Censors as Well as Spinners

Meanwhile, another disturbing trend: government policy wonks are inviting large corporate interests--or bureaucrats who came through the revolving door and used to work for the industries they're supposed to regulate--to edit repots before they're made public. We saw this in the widely-reported story about White House staffer Philip Cooney editing out "negative" references (i.e., those that gave credence to the idea that global warming is a serious problem).

Turns out similar things are going on at the international level, in a climate change report prepared for the G8 summit that not only removed unfavorable references but presented nuclear power (the worst energy generation system ever invented, IMHO) as the shining knight of sustainability. Eeeeew!

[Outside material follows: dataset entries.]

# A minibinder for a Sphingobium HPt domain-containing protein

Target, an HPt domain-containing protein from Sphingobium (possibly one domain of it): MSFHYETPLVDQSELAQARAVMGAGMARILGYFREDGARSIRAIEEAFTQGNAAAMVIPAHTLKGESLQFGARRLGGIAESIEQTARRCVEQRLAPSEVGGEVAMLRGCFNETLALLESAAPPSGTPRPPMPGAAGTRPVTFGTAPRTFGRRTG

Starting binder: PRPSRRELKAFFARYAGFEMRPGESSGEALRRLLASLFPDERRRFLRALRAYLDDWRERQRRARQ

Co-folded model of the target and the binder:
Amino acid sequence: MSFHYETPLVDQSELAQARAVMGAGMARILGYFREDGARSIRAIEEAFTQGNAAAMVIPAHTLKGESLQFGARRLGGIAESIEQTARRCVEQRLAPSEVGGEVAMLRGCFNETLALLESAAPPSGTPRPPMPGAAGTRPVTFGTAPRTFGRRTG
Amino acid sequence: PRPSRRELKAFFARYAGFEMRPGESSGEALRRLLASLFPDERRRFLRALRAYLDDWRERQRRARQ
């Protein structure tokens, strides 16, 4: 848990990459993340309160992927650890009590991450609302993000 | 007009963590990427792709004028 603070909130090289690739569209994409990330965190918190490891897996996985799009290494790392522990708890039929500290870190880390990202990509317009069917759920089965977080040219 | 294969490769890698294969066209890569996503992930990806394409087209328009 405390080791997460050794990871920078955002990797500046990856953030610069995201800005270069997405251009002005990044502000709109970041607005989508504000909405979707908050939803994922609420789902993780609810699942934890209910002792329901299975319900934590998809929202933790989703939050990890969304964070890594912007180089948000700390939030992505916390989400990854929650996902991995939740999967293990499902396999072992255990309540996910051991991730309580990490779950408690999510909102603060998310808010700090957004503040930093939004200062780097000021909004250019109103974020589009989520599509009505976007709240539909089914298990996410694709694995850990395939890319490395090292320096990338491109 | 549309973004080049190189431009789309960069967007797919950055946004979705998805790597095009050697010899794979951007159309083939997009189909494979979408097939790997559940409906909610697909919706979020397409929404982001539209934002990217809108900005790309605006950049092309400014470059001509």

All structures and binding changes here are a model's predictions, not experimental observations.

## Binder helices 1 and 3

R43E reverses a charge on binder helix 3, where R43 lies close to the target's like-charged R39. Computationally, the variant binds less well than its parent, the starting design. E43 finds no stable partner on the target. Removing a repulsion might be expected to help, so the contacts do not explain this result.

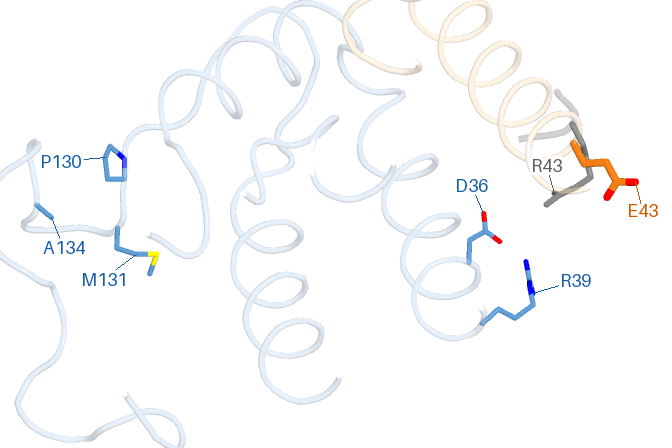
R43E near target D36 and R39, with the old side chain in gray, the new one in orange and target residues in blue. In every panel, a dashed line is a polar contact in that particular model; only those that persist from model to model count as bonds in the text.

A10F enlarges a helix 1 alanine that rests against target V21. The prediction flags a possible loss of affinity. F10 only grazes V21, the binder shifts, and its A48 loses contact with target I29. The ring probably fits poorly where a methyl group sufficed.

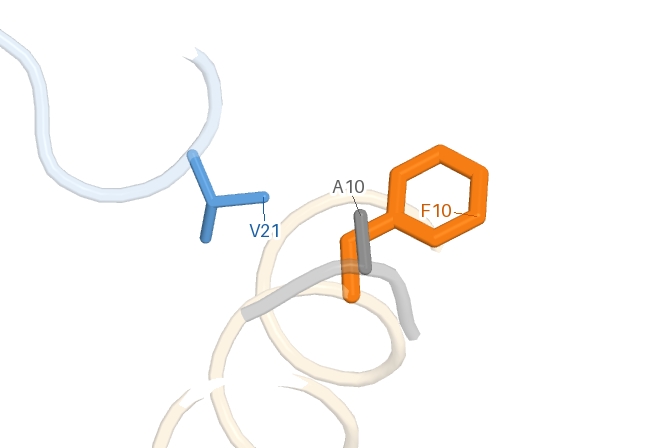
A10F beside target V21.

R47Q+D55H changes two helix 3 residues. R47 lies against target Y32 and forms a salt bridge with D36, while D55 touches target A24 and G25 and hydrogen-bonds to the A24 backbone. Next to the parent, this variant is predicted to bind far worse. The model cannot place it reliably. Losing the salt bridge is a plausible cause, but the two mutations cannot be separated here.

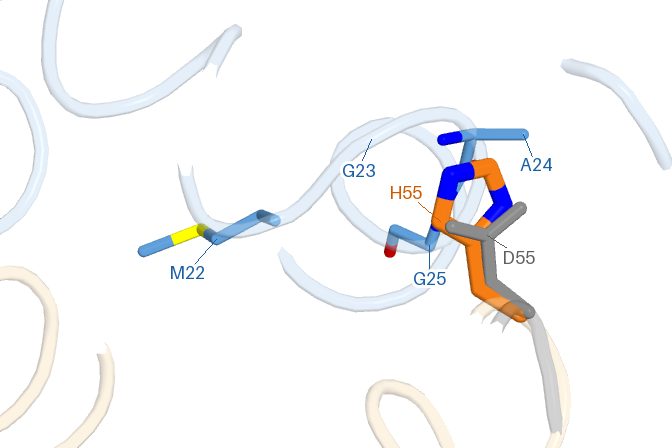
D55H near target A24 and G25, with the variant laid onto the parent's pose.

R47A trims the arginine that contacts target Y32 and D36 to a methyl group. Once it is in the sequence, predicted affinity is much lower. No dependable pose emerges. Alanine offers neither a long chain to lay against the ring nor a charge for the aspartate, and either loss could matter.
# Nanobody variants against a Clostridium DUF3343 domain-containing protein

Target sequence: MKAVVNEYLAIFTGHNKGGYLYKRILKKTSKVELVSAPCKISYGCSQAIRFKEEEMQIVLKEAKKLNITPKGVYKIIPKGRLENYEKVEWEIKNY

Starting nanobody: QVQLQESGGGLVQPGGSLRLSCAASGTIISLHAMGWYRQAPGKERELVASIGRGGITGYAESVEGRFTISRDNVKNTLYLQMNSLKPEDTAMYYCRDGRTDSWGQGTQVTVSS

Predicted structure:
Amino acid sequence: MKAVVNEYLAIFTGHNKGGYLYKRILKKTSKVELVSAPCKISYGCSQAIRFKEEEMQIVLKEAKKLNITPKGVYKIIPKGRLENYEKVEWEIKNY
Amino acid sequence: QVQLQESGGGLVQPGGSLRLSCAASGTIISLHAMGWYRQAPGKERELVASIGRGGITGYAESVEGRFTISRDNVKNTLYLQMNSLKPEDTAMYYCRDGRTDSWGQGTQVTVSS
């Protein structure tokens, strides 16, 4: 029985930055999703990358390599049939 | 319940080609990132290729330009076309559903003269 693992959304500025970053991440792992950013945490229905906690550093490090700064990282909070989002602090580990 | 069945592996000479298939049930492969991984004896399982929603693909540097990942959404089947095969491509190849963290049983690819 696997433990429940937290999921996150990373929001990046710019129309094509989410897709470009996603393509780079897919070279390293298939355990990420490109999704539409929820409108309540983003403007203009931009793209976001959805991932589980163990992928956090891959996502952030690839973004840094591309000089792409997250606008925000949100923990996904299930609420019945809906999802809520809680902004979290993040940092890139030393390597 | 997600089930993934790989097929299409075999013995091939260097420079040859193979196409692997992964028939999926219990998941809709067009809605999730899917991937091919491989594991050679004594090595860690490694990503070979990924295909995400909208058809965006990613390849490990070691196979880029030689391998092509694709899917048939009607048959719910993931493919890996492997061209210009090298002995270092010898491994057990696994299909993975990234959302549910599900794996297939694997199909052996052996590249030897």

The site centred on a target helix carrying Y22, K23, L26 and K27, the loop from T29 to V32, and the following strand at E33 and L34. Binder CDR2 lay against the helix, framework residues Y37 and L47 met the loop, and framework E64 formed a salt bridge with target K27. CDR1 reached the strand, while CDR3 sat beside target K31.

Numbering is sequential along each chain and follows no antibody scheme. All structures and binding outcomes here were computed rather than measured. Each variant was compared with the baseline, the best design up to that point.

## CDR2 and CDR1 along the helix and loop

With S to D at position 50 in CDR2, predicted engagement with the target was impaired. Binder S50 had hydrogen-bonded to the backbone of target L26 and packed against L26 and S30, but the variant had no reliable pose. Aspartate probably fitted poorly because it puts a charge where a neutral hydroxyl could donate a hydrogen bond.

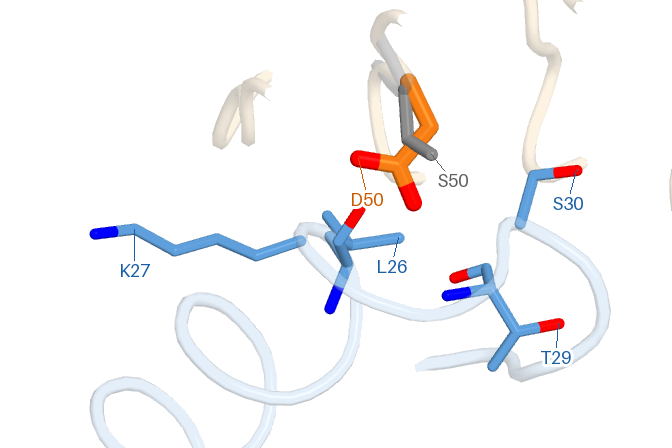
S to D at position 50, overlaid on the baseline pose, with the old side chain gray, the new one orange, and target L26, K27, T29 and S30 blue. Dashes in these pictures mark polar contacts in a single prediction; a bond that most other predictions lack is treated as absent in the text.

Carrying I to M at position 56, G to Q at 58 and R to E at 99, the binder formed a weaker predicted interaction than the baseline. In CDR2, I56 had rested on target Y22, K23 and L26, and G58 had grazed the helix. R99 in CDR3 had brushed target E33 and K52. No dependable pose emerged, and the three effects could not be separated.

But wait--there's more! Can you believe that Andrew Gallagher, the spokesperson for West Virginia's Environmental Protection department, had to run a press release on DuPont's toxic emissions by the company first? And that he first softened the statement and then withdrew it entirely as a result? And that it was official state policy to give DuPont a shot at all such materials before their release?

And let's not forget the US Department of Labor's blatant attempt to help push through the CAFTA agreement by censoring its own contractor's report on working conditions in Central America.

Do we have a problem with foxes in the henhouse, or what?

Note: I discovered all these stories reading one of my favorite blogs, "The Weekly Spin."